**Records contained in a dataset**

#####

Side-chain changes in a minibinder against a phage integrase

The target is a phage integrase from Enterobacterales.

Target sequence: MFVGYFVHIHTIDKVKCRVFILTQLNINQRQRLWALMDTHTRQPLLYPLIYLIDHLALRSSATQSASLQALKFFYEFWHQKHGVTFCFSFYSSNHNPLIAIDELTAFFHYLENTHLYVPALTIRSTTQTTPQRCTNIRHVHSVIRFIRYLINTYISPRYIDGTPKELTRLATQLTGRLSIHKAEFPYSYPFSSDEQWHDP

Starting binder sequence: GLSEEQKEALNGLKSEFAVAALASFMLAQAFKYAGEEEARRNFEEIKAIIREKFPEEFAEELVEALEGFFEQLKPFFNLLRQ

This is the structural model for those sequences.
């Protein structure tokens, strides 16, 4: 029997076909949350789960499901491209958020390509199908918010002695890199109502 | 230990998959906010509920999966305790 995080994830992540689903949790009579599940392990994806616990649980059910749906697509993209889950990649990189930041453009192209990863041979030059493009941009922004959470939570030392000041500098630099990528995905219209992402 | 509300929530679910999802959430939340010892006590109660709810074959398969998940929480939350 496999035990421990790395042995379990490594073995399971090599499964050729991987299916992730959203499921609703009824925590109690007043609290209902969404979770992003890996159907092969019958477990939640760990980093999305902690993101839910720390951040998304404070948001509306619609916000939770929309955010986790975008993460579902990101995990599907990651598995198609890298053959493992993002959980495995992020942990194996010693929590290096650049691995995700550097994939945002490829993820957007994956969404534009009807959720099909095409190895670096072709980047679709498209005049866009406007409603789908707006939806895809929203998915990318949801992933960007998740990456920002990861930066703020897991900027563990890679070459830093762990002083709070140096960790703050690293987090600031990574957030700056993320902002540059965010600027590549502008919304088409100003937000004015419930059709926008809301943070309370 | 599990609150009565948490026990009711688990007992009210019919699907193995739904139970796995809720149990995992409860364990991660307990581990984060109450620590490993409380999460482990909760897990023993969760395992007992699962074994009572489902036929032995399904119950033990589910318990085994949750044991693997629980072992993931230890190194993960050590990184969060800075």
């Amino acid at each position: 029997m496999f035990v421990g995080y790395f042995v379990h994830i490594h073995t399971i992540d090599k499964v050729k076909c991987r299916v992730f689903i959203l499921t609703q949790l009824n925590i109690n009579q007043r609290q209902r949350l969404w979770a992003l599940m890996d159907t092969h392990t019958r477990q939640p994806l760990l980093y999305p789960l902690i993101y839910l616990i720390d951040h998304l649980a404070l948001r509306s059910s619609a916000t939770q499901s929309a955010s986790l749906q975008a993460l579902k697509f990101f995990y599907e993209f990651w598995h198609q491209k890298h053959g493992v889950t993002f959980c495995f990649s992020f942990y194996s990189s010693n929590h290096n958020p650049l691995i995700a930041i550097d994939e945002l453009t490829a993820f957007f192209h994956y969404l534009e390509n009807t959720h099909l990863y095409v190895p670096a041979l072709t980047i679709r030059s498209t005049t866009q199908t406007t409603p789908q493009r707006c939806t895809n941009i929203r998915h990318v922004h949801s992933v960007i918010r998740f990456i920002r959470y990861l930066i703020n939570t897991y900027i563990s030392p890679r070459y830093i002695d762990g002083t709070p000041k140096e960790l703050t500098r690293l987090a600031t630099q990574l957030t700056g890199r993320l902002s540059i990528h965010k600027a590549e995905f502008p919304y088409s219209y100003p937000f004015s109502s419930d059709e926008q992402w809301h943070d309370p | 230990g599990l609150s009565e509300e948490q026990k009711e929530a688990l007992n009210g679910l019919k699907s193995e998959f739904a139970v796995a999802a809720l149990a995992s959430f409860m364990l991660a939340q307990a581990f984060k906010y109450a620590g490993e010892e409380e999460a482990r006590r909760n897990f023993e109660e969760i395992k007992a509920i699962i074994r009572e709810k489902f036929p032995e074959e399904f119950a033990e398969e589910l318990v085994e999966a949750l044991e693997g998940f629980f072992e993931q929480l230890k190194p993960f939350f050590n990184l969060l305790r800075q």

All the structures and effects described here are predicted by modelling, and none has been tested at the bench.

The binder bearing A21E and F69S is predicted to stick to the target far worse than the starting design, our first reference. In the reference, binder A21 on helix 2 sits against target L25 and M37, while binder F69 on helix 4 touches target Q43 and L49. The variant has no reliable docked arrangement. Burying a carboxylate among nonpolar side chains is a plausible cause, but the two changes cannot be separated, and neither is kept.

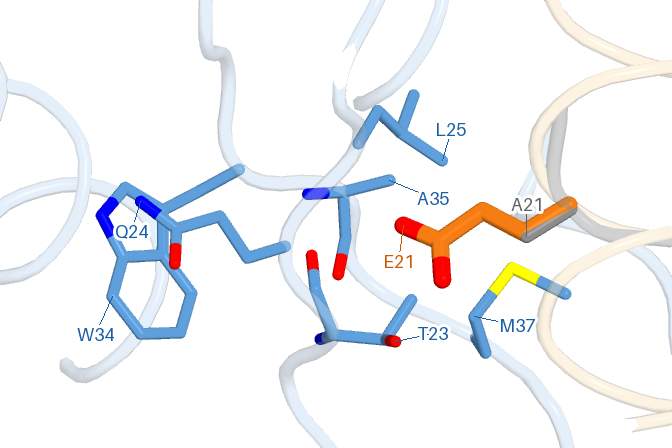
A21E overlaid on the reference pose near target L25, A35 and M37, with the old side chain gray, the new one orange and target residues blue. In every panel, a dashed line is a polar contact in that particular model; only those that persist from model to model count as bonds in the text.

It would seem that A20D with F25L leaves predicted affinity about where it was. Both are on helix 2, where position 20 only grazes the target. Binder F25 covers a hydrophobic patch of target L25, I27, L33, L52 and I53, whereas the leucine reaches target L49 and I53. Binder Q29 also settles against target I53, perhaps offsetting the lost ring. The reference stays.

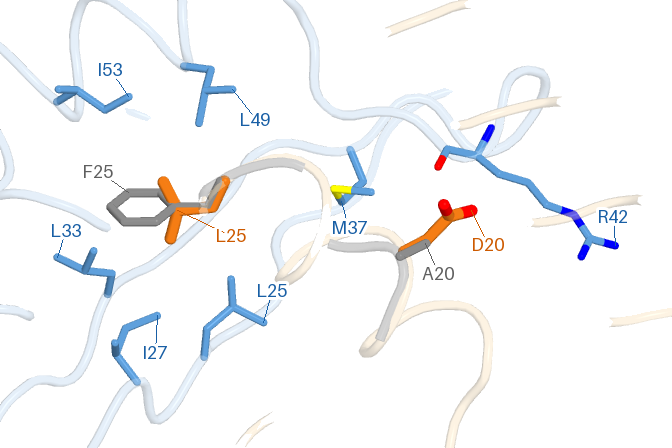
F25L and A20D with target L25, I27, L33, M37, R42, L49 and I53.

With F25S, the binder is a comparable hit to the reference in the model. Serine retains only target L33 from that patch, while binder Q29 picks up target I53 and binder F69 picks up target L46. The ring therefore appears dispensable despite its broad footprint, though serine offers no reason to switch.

#####

**What you have to do**
Copy every line of the data word for word, omitting the images.

**Reply to the exercise**
Side-chain changes in a minibinder against a phage integrase

The target is a phage integrase from Enterobacterales.

Target sequence: MFVGYFVHIHTIDKVKCRVFILTQLNINQRQRLWALMDTHTRQPLLYPLIYLIDHLALRSSATQSASLQALKFFYEFWHQKHGVTFCFSFYSSNHNPLIAIDELTAFFHYLENTHLYVPALTIRSTTQTTPQRCTNIRHVHSVIRFIRYLINTYISPRYIDGTPKELTRLATQLTGRLSIHKAEFPYSYPFSSDEQWHDP

Starting binder sequence: GLSEEQKEALNGLKSEFAVAALASFMLAQAFKYAGEEEARRNFEEIKAIIREKFPEEFAEELVEALEGFFEQLKPFFNLLRQ

This is the structural model for those sequences.
């Protein structure tokens, strides 16, 4: 029997076909949350789960499901491209958020390509199908918010002695890199109502 | 230990998959906010509920999966305790 995080994830992540689903949790009579599940392990994806616990649980059910749906697509993209889950990649990189930041453009192209990863041979030059493009941009922004959470939570030392000041500098630099990528995905219209992402 | 509300929530679910999802959430939340010892006590109660709810074959398969998940929480939350 496999035990421990790395042995379990490594073995399971090599499964050729991987299916992730959203499921609703009824925590109690007043609290209902969404979770992003890996159907092969019958477990939640760990980093999305902690993101839910720390951040998304404070948001509306619609916000939770929309955010986790975008993460579902990101995990599907990651598995198609890298053959493992993002959980495995992020942990194996010693929590290096650049691995995700550097994939945002490829993820957007994956969404534009009807959720099909095409190895670096072709980047679709498209005049866009406007409603789908707006939806895809929203998915990318949801992933960007998740990456920002990861930066703020897991900027563990890679070459830093762990002083709070140096960790703050690293987090600031990574957030700056993320902002540059965010600027590549502008919304088409100003937000004015419930059709926008809301943070309370 | 599990609150009565948490026990009711688990007992009210019919699907193995739904139970796995809720149990995992409860364990991660307990581990984060109450620590490993409380999460482990909760897990023993969760395992007992699962074994009572489902036929032995399904119950033990589910318990085994949750044991693997629980072992993931230890190194993960050590990184969060800075």
């Amino acid at each position: 029997m496999f035990v421990g995080y790395f042995v379990h994830i490594h073995t399971i992540d090599k499964v050729k076909c991987r299916v992730f689903i959203l499921t609703q949790l009824n925590i109690n009579q007043r609290q209902r949350l969404w979770a992003l599940m890996d159907t092969h392990t019958r477990q939640p994806l760990l980093y999305p789960l902690i993101y839910l616990i720390d951040h998304l649980a404070l948001r509306s059910s619609a916000t939770q499901s929309a955010s986790l749906q975008a993460l579902k697509f990101f995990y599907e993209f990651w598995h198609q491209k890298h053959g493992v889950t993002f959980c495995f990649s992020f942990y194996s990189s010693n929590h290096n958020p650049l691995i995700a930041i550097d994939e945002l453009t490829a993820f957007f192209h994956y969404l534009e390509n009807t959720h099909l990863y095409v190895p670096a041979l072709t980047i679709r030059s498209t005049t866009q199908t406007t409603p789908q493009r707006c939806t895809n941009i929203r998915h990318v922004h949801s992933v960007i918010r998740f990456i920002r959470y990861l930066i703020n939570t897991y900027i563990s030392p890679r070459y830093i002695d762990g002083t709070p000041k140096e960790l703050t500098r690293l987090a600031t630099q990574l957030t700056g890199r993320l902002s540059i990528h965010k600027a590549e995905f502008p919304y088409s219209y100003p937000f004015s109502s419930d059709e926008q992402w809301h943070d309370p | 230990g599990l609150s009565e509300e948490q026990k009711e929530a688990l007992n009210g679910l019919k699907s193995e998959f739904a139970v796995a999802a809720l149990a995992s959430f409860m364990l991660a939340q307990a581990f984060k906010y109450a620590g490993e010892e409380e999460a482990r006590r909760n897990f023993e109660e969760i395992k007992a509920i699962i074994r009572e709810k489902f036929p032995e074959e399904f119950a033990e398969e589910l318990v085994e999966a949750l044991e693997g998940f629980f072992e993931q929480l230890k190194p993960f939350f050590n990184l969060l305790r800075q």

All the structures and effects described here are predicted by modelling, and none has been tested at the bench.

The binder bearing A21E and F69S is predicted to stick to the target far worse than the starting design, our first reference. In the reference, binder A21 on helix 2 sits against target L25 and M37, while binder F69 on helix 4 touches target Q43 and L49. The variant has no reliable docked arrangement. Burying a carboxylate among nonpolar side chains is a plausible cause, but the two changes cannot be separated, and neither is kept.

A21E overlaid on the reference pose near target L25, A35 and M37, with the old side chain gray, the new one orange and target residues blue. In every panel, a dashed line is a polar contact in that particular model; only those that persist from model to model count as bonds in the text.

It would seem that A20D with F25L leaves predicted affinity about where it was. Both are on helix 2, where position 20 only grazes the target. Binder F25 covers a hydrophobic patch of target L25, I27, L33, L52 and I53, whereas the leucine reaches target L49 and I53. Binder Q29 also settles against target I53, perhaps offsetting the lost ring. The reference stays.

F25L and A20D with target L25, I27, L33, M37, R42, L49 and I53.

With F25S, the binder is a comparable hit to the reference in the model. Serine retains only target L33 from that patch, while binder Q29 picks up target I53 and binder F69 picks up target L46. The ring therefore appears dispensable despite its broad footprint, though serine offers no reason to switch.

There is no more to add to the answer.